Several studies have reported the presence of Lac signal after acute cerebral ischemia at various time points when monitored with MRS (from several minutes to 28 h[7]). Our present data revealed that Lac could be detected at 90 min after ischemia and was elevated as time went on. Lac generated in the ischemic brain remained for a long time. The reasons might be that: (1) Lac is produced in acute stage of ischemia and anoxia; (2) Lac was accumulated in the ischemic tissue in acute stage, where there was not enough blood flow to wash out local Lac[7]. The levels of Lac in the prophylactic group or the treatment group was not as high as that in the ischemic group, which might be related to the effects of GbE by which the blood circulation was improved and the brain blood flow was increased so the glucose and oxygen intake was enhanced.

It was also found in this study that the level of Lac was related to the infarction volume, which is consistent with the result of Graham[8], suggesting that the severity of ischemia could be estimated by quantifying the change of Lac.

NAA mainly exists in the brain neurons during normal condition as a marker of neurons[9]. In brain injury and brain tumor, NAA is reduced markedly. In this study, the results showed that NAA was reduced within 4 h after ischemia, indicating the starting of neuron injury. In the prophylactic group and the treatment group, Lac emerged at 90 min after ischemia, but the level of NAA was not reduced, demonstrating that there was a time course from ischemia to necrosis. If active treatment was implemented early, damage caused by ischemia can be alleviated. So early diagnosis and treatment in the "time window" are very important for the prognosis.

Cho is one of the main compositions of cell membrane, and also the precursor and metabolite of acetylcholine. Although there was greatly controversy about the increase or decrease of the Cho levels following ischemia at present, most researchers believed that Cho was increased[10,11]. Our results demonstrated that Cho did not change within 4 h after ischemia, but it was elevated after 24 h, which might be contributed to the facts that ischemia and anoxia of brain tissue and the reducation of ATP could result in the decrease of the activities of cholinekinase and phosphocholine cytidine transacetylase, leading to the disturbance of Cho metabolism.

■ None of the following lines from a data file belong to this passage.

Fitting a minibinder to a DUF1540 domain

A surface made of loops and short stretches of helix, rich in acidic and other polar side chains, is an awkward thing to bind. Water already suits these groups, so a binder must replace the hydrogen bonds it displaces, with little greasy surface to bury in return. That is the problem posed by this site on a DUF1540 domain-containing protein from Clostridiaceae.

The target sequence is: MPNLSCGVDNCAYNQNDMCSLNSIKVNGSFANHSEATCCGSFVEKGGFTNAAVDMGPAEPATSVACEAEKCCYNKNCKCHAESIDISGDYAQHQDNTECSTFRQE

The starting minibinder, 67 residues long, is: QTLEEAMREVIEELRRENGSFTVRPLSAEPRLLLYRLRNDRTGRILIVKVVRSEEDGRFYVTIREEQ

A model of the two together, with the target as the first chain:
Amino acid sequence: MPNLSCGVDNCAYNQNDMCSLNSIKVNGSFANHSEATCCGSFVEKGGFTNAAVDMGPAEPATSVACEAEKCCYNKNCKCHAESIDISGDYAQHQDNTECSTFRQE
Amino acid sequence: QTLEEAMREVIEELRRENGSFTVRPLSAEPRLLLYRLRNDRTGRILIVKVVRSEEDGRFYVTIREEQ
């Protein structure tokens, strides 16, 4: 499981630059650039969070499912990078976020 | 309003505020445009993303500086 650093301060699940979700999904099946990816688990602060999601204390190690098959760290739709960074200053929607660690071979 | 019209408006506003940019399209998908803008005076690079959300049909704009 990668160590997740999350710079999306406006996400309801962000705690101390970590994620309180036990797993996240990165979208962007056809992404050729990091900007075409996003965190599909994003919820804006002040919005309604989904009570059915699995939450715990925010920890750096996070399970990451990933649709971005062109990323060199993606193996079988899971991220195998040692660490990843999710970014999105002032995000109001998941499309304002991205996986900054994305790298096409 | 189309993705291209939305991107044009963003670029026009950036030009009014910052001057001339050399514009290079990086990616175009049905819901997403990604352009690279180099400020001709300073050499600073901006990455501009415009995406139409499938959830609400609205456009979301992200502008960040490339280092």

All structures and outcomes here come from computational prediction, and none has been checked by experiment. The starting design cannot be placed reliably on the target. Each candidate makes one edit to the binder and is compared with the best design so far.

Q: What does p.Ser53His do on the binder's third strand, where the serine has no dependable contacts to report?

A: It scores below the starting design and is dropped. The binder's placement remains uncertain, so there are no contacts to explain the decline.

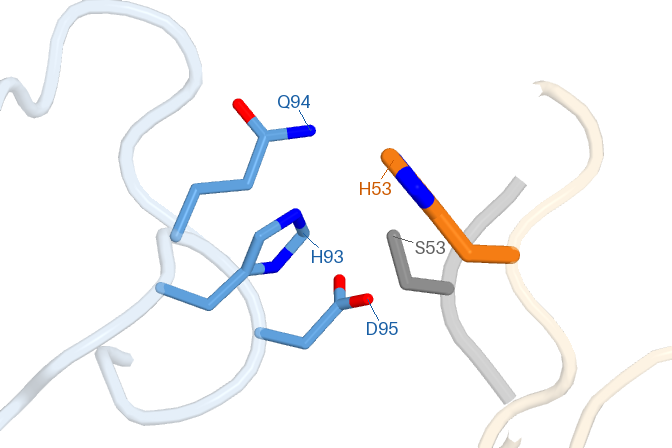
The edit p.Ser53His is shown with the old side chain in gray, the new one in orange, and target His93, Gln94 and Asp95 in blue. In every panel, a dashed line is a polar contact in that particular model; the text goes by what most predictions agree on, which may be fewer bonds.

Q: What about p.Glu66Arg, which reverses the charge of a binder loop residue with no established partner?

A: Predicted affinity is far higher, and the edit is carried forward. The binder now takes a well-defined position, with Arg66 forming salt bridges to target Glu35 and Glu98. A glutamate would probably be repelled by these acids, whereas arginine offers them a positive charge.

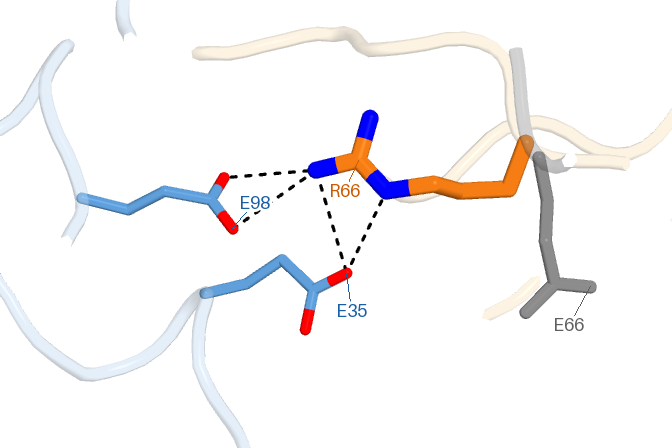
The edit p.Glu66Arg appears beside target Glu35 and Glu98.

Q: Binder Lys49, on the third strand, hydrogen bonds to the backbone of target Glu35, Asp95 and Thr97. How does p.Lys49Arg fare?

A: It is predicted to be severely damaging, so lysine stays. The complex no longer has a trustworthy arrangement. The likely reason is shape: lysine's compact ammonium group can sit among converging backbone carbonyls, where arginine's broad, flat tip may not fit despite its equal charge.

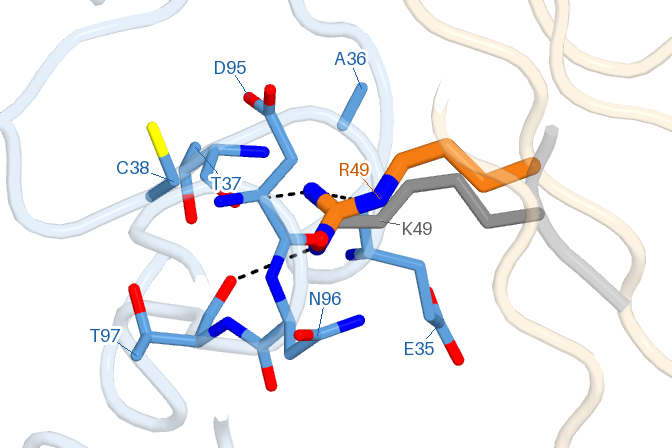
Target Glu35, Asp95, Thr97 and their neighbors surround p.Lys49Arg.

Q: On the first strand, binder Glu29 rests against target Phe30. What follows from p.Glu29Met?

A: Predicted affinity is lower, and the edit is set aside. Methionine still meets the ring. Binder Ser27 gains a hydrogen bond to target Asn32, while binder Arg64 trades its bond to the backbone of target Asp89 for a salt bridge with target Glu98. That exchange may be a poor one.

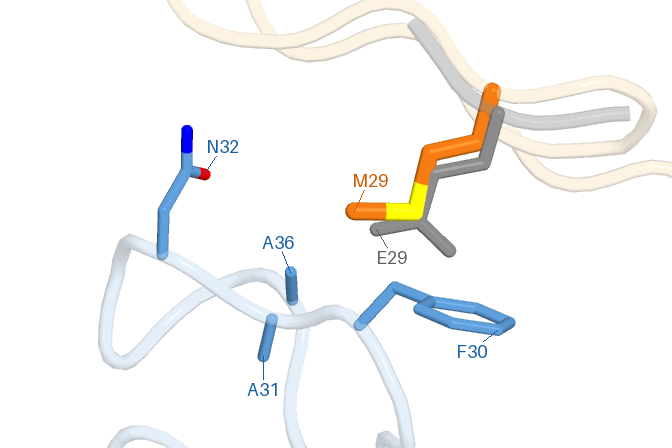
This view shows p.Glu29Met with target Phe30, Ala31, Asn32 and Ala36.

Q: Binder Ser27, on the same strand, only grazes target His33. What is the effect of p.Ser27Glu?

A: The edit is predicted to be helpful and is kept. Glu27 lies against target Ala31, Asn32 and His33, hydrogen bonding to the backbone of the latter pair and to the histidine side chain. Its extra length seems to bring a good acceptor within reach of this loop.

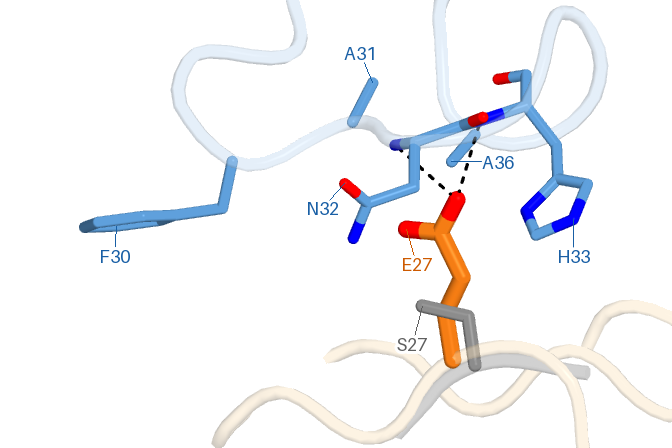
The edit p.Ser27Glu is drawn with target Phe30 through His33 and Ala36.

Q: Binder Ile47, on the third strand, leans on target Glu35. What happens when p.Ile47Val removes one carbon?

Cr exists both in neurons and gliocyte. It serves as a reserve for high-energy phosphates most prominently in neurons and buffers cellular energy reservoirs[12]. We found that there was no apparent change of Cr within 4 h after ischemia, but Cr levels both in the ischemic group and the treatment group after 24 h of cerebral ischemia were reduced, which might reflect the changes in energy metabolism. It was considered that Cr was probably a marker of cell injury too.

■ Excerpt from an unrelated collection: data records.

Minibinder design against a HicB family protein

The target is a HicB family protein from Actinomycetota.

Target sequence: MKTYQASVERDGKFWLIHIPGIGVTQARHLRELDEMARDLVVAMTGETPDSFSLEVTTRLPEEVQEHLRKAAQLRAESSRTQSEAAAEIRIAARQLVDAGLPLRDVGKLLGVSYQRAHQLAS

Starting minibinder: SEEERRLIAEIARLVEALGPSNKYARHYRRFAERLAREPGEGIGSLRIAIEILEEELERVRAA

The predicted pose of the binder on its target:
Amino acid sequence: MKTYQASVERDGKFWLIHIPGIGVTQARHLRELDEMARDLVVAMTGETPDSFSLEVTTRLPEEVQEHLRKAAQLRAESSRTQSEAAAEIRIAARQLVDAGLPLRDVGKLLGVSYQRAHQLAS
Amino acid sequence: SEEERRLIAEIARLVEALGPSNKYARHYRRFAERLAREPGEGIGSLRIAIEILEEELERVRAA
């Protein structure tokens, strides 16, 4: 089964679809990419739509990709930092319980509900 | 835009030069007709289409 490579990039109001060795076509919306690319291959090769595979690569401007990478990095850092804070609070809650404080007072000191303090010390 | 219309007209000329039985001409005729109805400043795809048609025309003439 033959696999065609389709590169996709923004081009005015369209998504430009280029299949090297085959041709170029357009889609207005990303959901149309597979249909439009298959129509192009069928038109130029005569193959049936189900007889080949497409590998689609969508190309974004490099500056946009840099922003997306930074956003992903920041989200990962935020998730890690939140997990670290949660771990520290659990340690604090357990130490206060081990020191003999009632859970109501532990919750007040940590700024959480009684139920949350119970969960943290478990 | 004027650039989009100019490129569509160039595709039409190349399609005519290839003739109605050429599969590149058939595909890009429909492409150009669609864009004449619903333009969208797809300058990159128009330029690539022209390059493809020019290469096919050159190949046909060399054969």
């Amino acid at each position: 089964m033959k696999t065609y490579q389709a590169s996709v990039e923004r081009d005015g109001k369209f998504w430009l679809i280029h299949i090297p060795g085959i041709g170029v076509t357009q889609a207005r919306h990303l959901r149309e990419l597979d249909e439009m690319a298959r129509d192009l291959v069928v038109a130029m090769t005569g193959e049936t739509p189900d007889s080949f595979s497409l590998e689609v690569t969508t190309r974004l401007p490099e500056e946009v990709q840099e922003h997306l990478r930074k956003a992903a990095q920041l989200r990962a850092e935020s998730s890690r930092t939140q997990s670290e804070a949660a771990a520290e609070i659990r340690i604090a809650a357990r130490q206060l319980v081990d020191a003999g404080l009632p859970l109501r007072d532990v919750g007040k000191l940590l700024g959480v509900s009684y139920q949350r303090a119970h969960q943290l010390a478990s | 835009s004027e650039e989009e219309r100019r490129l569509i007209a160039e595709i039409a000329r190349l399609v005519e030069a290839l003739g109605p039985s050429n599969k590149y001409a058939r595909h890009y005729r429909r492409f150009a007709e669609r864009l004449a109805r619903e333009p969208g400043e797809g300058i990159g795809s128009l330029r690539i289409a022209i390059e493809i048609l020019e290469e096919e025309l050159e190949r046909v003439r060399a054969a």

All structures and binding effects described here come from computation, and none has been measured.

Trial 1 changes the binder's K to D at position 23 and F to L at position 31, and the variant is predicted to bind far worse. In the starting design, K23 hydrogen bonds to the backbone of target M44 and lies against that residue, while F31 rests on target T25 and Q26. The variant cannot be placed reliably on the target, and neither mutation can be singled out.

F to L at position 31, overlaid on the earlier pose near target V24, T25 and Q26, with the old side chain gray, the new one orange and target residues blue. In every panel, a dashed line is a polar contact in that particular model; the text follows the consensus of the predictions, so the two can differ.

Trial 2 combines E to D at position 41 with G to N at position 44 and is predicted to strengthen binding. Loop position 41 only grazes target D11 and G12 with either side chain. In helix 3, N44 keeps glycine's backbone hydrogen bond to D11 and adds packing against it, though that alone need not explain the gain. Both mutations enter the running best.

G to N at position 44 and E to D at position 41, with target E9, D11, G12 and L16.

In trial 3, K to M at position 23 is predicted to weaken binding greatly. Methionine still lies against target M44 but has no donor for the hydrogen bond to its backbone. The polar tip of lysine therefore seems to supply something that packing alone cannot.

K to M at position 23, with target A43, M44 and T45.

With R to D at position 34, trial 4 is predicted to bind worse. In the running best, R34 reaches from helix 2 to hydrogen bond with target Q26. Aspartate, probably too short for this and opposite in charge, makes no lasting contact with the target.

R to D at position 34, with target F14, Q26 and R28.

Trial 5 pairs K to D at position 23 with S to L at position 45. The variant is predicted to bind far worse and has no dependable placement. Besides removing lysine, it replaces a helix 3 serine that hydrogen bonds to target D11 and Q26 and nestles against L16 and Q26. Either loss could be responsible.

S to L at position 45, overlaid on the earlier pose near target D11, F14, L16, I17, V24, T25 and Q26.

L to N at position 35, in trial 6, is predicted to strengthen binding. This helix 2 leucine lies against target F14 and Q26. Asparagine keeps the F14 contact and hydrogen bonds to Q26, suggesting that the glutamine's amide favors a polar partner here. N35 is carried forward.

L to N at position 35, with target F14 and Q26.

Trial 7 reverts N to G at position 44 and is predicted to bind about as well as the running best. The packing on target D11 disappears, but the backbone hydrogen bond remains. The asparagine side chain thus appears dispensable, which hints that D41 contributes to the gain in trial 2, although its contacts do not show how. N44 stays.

Lac appears within 90 min after ischemia in this study, indicating that the local ischemia existed in the brain at that moment even MRI did not show any infarction till 24 h. This evidences that MRS finds the phathological changes earlier than MRI, which was consistent with that reported by Wardlaw et al [13]. MRS can early supply the information for acute cerebral ischemia. This study found that the Lac level in the treatment group was signficant lower than that in the ischemic group, but the Lac level in the prophylactic group was the lowest among the groups. NAA reduction in the prophylactic group and the treatment group was decreased as compared with that in the ischemic group, demonstrating that GbE could protect the cerebral ischemic neurons, which provides the theoretical basis for clinical prevention and treatment. It was also found that the infarct volume in the prophylactic group was reduced more significantly as compared with that in the treatment group, implying that prophylatic GbE can enhance the tolerance of the neurons to ischemia and anoxic damage.

It was concluded that GbE interfered with the development and deterioration of rat acute cerebral ischemia. The effectiveness of prophylatic GbE was more satisfactory.